У нас нет современного романа, современной повести, современной драмы и современного рассказа. Точнее, у нас есть и нефть, и роман, и повесть, и рассказ. Но если у нас нефть есть по-настоящему, современная нефть, а не нефть вообще, а если бы не было, тогда объявили бы годом нефти, то и роман, и повесть, и рассказ у нас есть как бы. У нас есть как бы роман, как бы повесть, как бы рассказ. Драмы нет никакой — ни настоящей, ни как бы драмы. Но драмы нет и ладно. Хрен с ней, с драмой. А с остальным давайте разбираться. Книги тоже пока еще очень дорого, почти как ходить в театр. Но не так дорого. Меня приучили читать книги, а не ходить по театрам. Тем более, что драмы все равно нет. А книги есть.

Книги я читаю, хотя не все. Классиков давно не читаю, я их прочел, пока учился в школе, потом в университете, потом читал неизданных классиков, потом классиков самопровозглашенных, потом мертвых, а потом перечел всех живых классиков и живых непрочитанных классиков уже не осталось. Я читаю быстрее, чем рождаются живые классики.

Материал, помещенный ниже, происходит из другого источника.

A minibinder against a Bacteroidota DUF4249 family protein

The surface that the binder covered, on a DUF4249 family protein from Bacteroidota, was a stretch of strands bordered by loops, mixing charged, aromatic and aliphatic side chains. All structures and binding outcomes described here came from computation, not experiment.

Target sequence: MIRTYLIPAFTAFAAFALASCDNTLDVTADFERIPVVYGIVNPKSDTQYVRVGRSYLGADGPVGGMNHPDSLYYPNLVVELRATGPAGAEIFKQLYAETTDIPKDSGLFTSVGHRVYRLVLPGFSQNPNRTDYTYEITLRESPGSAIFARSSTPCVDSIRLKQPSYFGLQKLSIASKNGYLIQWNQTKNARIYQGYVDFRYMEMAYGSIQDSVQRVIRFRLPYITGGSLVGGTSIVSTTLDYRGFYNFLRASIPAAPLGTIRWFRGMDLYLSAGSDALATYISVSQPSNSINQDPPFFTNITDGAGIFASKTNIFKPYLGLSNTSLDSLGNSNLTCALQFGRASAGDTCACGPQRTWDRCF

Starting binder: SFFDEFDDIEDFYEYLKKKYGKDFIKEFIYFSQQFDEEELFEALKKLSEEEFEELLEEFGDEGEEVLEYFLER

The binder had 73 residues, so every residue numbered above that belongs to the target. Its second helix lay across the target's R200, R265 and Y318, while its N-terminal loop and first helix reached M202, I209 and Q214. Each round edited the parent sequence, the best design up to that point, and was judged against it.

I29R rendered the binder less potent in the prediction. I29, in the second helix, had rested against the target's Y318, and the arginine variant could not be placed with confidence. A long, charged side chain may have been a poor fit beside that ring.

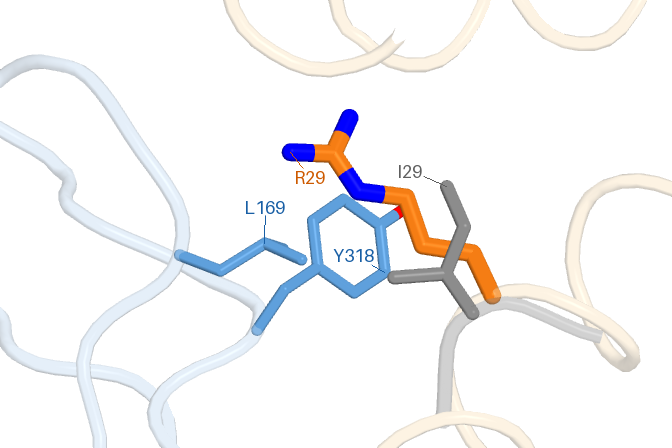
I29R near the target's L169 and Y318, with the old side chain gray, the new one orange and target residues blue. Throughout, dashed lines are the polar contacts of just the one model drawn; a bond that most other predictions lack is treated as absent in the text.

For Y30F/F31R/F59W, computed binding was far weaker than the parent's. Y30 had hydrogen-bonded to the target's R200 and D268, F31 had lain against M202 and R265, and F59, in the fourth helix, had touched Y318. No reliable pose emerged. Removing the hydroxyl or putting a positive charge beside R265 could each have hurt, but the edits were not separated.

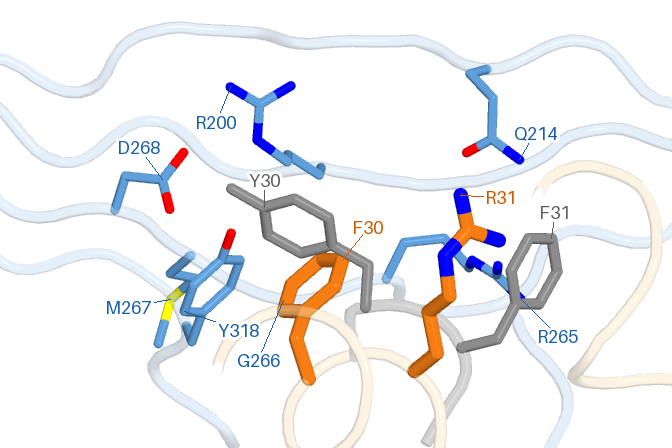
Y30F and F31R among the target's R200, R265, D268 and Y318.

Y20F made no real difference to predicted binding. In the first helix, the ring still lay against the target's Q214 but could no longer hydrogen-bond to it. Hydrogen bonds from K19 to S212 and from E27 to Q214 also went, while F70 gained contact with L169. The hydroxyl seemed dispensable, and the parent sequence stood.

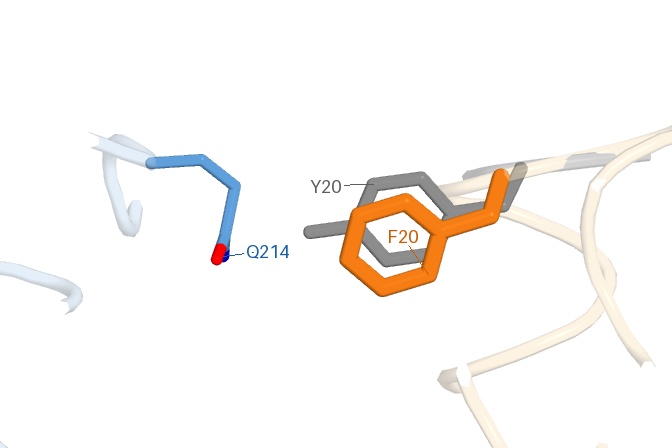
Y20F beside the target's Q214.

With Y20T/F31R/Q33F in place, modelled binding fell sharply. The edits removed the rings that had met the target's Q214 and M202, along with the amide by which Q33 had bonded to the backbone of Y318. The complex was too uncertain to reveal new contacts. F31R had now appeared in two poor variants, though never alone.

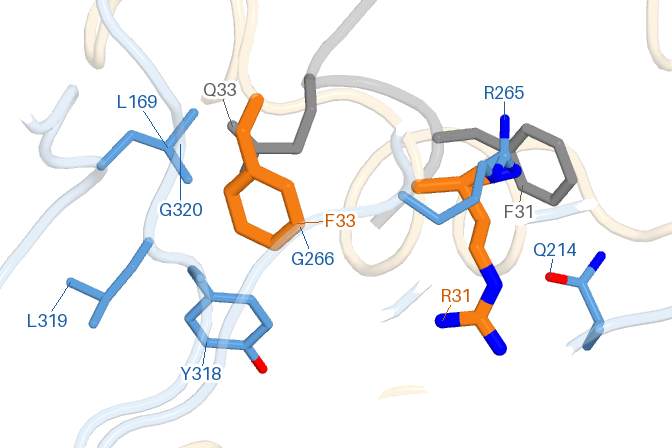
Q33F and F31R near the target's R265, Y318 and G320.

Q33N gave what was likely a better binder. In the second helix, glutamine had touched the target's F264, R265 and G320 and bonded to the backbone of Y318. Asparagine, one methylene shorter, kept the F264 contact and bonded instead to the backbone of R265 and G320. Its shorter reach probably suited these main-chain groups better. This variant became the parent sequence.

Я давно не читаю дурной литературы, я прочел всю дурную литературу во времена, когда читал самопровозглашенных классиков. Тогда были две самостоятельные ветви литературы — самопровозглашенные классики и дурная литература. Самопровозглашенных классиков было мало, и дурную литературу я тогда тоже читал. Ее тогда все читали. Искали жемчужные зерна в навозе. Искать жемчужные зерна в навозе — это безнадежное занятие. Но нам тогда не объяснили, что это — безнадежное занятие и все искали. Даже самопровозглашенные классики искали и советовали нам искать вместе с ними. Тогда вся страна занималась тем, что искала нефть и жемчуг в навозе дурной литературы. Раз этот две тысячи пятнадцатый год не назвали годом нефти, значит нефть тогда нашли. Если бы нашли жемчуг, то год бы не назвали годом литературы. Жемчуг искали и не нашли, поскольку его в дурную литературу никто не положил. От дурной литературы всегда плохо пахло — то деревней, то сионизмом, то духами «Красная Москва». Пахло плохо, но все читали, говоря, что не может быть говна без жемчуга. Оказалось — это не вытекает одно из другого. Жемчуг вытекает из улиток, а навоз — из коров. Во Франции можно искать жемчужные зерна в навозе, а в России нельзя. Хотя коровы в России еще есть, как и нефть. Если бы коров в России не было, то нынешний год назвали бы годом коров. Но его назвали годом литературы, которая есть, но как бы.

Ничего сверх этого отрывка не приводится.